Each stack explores a different subject area. The Music stack allows the user to listen to themes from music they will hear at the concert. It also contains text about the piece of music, including who wrote it and why. The Composers stack has pictures of most of the composers, many gleaned from the Internet. There is also historical information about each composer. The Instruments stacks classify each instrument by family. A family is represented in graphics on a single card, but each instrument can be accessed on individual cards. Each card has a graphic of the instrument, text information, and an audio example of the instrument. Test Yourself is a stack consisting of sixteen cards with multiple choice questions. The questions are aural and visual identification of instruments and music, and recall questions about composers. The user stays on that card if an incorrect answer is selected. A correct answer will show them the next card in the test.

The initial creation of this software can be time-consuming, but each successive year only a few changes regarding specific musical selections and composers need to be made. The instruments stacks, which are the largest and most time-consuming, can stay the same. 

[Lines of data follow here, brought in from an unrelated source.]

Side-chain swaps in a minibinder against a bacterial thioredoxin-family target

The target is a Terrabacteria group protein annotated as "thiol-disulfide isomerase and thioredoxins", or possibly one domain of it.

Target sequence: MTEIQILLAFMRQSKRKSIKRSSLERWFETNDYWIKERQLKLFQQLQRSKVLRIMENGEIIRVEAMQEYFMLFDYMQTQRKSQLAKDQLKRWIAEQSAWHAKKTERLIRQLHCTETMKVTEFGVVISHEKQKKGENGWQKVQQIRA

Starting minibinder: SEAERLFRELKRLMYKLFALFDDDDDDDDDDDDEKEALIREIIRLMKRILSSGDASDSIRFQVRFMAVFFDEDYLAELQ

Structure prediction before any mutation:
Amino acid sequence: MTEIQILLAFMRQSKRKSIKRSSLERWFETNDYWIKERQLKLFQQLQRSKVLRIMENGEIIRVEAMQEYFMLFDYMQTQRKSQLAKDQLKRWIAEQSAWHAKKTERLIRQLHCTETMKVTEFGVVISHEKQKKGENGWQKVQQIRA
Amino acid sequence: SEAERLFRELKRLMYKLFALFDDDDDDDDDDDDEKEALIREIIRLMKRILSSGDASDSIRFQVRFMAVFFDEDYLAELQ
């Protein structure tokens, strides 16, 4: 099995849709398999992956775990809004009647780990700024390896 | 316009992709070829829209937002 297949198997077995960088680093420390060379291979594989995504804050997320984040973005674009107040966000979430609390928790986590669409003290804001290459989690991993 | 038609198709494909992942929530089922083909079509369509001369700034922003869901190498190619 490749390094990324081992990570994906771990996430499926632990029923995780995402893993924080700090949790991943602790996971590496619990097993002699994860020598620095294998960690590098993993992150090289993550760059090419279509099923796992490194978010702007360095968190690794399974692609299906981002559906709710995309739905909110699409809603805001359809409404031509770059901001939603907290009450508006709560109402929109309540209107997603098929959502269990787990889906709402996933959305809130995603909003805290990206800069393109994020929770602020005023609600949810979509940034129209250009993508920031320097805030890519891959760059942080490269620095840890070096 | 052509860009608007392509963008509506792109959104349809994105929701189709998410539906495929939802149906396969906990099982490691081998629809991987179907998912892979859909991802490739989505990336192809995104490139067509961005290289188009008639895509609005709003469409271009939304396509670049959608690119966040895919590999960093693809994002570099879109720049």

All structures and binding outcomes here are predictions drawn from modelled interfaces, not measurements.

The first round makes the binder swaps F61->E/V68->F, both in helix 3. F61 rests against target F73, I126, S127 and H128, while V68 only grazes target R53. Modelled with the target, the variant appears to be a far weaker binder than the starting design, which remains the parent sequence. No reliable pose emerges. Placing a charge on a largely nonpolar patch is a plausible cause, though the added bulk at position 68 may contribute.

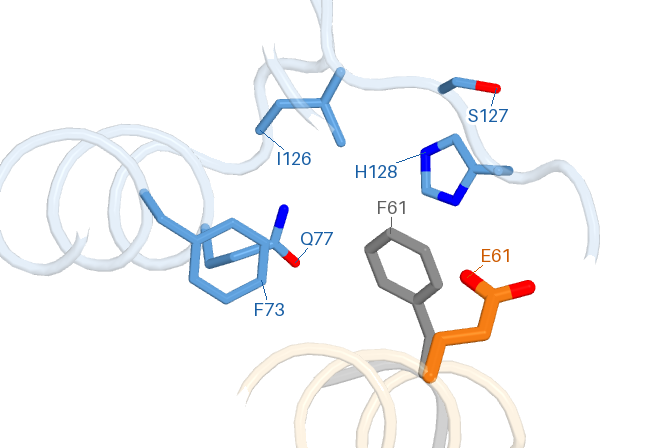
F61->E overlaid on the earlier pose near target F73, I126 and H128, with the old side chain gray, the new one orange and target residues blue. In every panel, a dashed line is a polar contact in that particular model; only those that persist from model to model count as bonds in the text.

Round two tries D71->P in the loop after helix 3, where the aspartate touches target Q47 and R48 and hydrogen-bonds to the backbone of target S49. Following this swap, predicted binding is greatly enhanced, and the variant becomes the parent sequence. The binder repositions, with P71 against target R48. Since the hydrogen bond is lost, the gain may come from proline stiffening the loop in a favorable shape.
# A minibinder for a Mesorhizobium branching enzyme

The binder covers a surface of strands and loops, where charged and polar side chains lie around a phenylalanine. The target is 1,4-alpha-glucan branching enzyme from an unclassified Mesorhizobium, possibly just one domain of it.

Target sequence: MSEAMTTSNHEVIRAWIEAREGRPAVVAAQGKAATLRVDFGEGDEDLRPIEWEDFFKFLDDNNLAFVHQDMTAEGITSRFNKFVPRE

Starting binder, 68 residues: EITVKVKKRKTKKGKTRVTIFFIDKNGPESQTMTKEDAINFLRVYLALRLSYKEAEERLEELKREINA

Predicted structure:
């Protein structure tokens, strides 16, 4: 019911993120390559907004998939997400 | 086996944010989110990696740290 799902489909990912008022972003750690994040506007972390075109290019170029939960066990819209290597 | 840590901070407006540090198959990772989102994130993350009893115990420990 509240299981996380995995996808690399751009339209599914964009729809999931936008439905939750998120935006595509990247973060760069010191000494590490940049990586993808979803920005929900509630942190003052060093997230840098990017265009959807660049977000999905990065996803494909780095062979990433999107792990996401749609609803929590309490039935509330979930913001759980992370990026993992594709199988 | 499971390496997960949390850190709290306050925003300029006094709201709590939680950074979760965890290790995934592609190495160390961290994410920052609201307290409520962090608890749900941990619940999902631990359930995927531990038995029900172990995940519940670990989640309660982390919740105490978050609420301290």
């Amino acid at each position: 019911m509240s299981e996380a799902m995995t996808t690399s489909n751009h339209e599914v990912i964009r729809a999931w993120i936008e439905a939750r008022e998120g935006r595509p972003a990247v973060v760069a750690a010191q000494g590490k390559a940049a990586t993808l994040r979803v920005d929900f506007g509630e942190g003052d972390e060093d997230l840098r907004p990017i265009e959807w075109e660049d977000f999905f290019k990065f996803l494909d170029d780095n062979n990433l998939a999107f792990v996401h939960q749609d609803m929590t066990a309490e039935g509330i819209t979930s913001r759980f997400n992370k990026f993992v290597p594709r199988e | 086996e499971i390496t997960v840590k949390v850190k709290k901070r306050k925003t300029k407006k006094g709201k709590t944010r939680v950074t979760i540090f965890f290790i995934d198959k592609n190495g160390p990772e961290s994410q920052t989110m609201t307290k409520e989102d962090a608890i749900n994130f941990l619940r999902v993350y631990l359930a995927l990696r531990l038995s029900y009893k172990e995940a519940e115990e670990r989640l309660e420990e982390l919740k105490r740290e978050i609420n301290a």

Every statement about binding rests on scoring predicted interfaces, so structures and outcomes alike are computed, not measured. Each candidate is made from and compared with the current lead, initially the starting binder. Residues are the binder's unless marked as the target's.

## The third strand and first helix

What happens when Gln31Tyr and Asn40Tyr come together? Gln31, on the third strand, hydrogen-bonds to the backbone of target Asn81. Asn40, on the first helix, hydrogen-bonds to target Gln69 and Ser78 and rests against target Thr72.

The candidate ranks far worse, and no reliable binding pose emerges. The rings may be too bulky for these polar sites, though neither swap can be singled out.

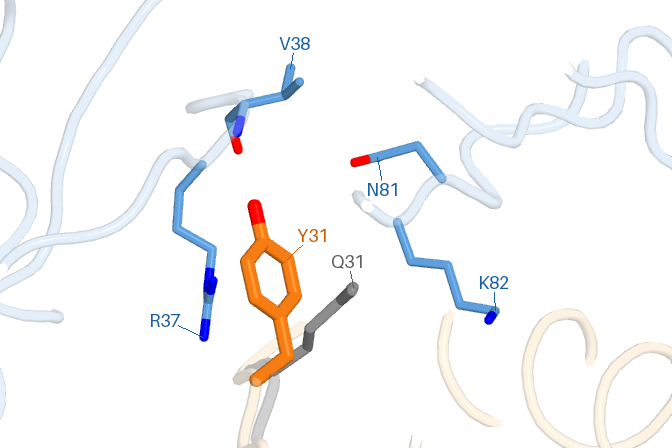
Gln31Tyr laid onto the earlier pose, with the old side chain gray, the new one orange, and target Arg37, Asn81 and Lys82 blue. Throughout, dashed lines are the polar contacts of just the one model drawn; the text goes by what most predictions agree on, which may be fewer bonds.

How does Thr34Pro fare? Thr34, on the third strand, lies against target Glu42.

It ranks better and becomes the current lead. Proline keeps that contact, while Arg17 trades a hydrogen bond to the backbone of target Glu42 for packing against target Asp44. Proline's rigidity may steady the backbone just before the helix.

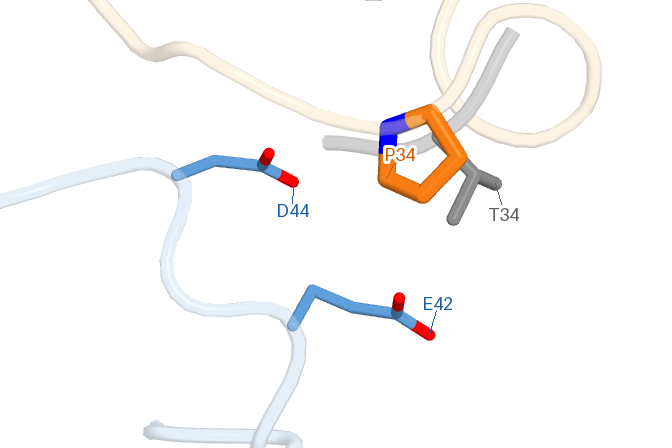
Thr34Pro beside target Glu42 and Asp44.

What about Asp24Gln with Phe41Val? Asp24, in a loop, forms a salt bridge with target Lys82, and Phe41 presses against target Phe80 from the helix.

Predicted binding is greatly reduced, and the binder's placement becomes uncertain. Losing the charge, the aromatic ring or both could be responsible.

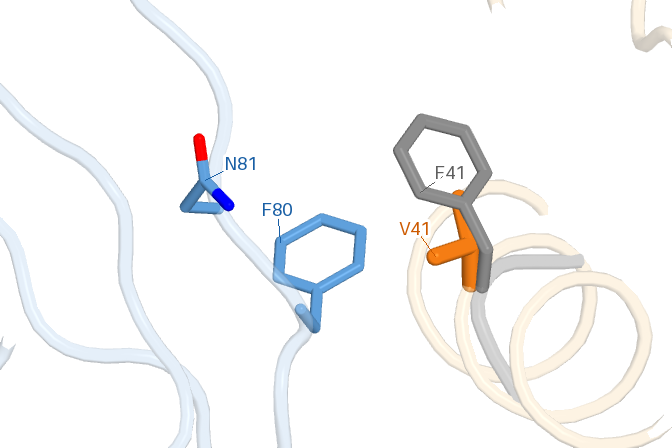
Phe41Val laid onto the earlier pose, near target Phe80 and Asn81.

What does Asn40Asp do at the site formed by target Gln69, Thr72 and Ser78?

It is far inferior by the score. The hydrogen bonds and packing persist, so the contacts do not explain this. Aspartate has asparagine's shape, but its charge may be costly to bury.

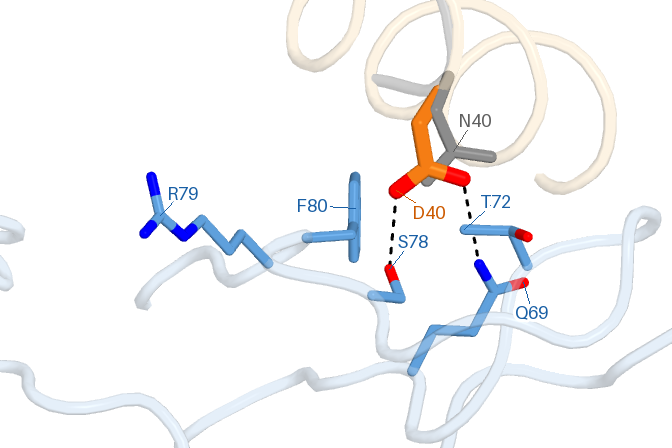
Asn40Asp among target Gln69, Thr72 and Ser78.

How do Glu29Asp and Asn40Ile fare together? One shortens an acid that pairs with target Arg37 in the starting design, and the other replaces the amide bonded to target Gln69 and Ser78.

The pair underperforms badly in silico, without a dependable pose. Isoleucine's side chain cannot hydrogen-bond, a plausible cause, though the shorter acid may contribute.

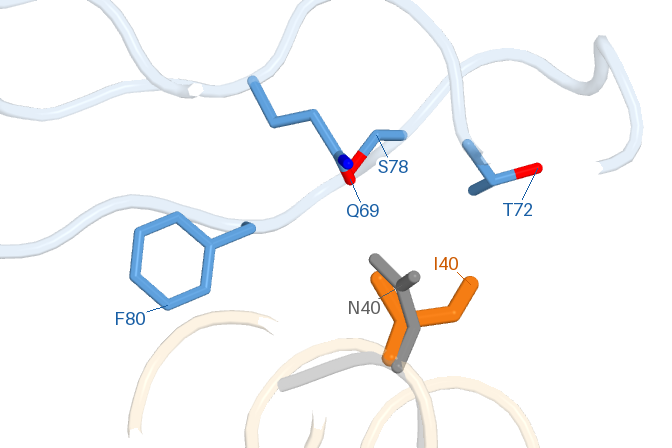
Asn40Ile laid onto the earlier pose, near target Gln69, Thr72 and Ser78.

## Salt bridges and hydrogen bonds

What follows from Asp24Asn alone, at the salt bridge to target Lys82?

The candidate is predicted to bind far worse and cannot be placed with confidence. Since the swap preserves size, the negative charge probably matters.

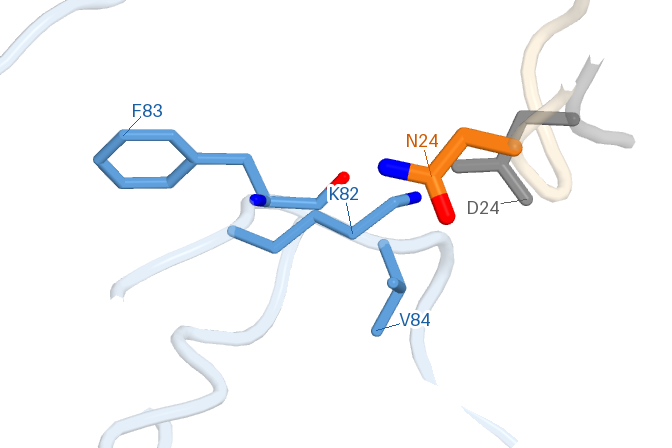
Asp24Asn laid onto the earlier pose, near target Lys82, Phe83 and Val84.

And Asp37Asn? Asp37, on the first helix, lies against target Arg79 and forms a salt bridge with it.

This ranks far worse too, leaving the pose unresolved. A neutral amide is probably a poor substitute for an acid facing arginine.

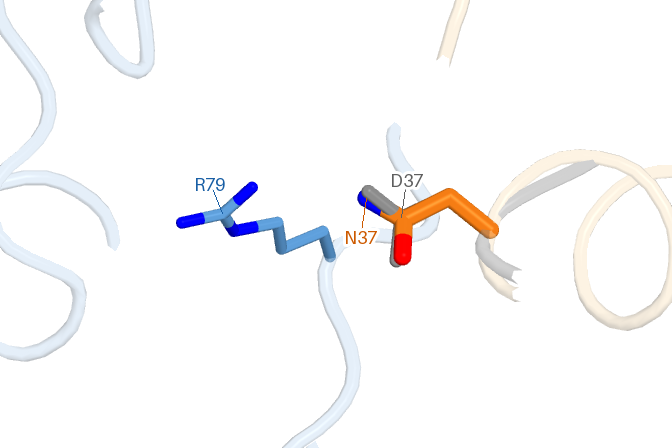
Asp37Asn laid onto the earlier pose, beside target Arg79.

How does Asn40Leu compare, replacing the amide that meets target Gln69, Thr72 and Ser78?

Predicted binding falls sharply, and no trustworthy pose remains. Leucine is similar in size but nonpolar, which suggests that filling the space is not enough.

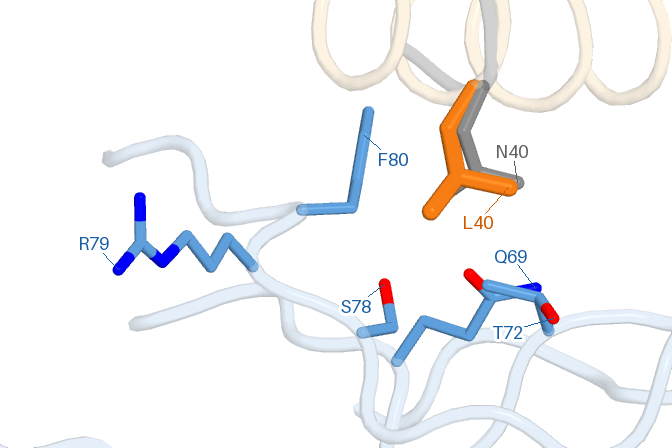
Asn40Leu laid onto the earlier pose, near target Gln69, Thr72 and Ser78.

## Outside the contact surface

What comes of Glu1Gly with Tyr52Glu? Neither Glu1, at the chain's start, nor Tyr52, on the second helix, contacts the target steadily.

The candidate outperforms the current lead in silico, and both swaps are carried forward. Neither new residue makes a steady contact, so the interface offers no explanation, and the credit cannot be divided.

The Utica Community Schools is a large district containing twenty-seven elementary schools. In order to get the software to the research center teachers, music teachers and fourth-grade classroom teachers in a format which will allow for virtually no installation, the software was put onto CD-ROMs. This can be costly when each school is receiving approximately twenty-five discs! Although the district owns a CD-ROM burner, the time to burn the software onto each disc would be far greater than the time it takes to create the software itself! Each disc would take approximately three hours to burn, not including the time to create the master CD-ROM. By finding a company which specializes in creating discs for businesses, the cost can be $1 per disc. Creating the master disc, which would be burned from a Zip cartridge, is a one-time  expense: approximately $400. Businesses usually offer volume "discounts," which can bring both the master disc and CD-ROM prices down.

In searching for ways to cover the costs for this type of endeavor, one should seriously consider grants. School districts may offer arts grants, and there are  technology grants available to educators. One such technology grant is the (Michigan) Governor's NextDay Teacher Innovation Grant . It awards funds to teachers who do something new with existing technology. In this case, HyperStudio was the existing technology while the orchestral learning software was the innovation. Other such grants are beginning to surface as the government and education communities recognize the importance of technology as a tool to aid student learning.

The classroom teachers and research center teachers must be made aware of their role in the project. We realize that all teachers are busy with their own curriculum and are not necessarily receptive when something else comes their way. By giving them lesson plans and ideas on how to integrate the orchestra software into their curriculum these teachers may even be eager to use the discs with their students. For example, research center teachers can have students create their own project about a composer or an instrument using multimedia software. The classroom teachers can focus their social studies curriculum around a certain composer's country and teach the science of sound and pitch as related to instrument size. There are many possibilities for integrating the software into the fourth grade curriculum, and teachers may create their own ways to correlate with the orchestra concert. The first time this software was used in the Utica Community Schools some teachers even found ways to use it through the end of the school year!

Music teachers can find ways to integrate technology into their curriculum to help them present perennial concepts in new ways. Multimedia software can be used by the teacher to create software which students can explore on their own. Students who are familiar with the multimedia software can create their own projects based on composers, instruments or music from the orchestra concert. Using multimedia software can prepare the students for an orchestra concert while enhancing other curricular areas.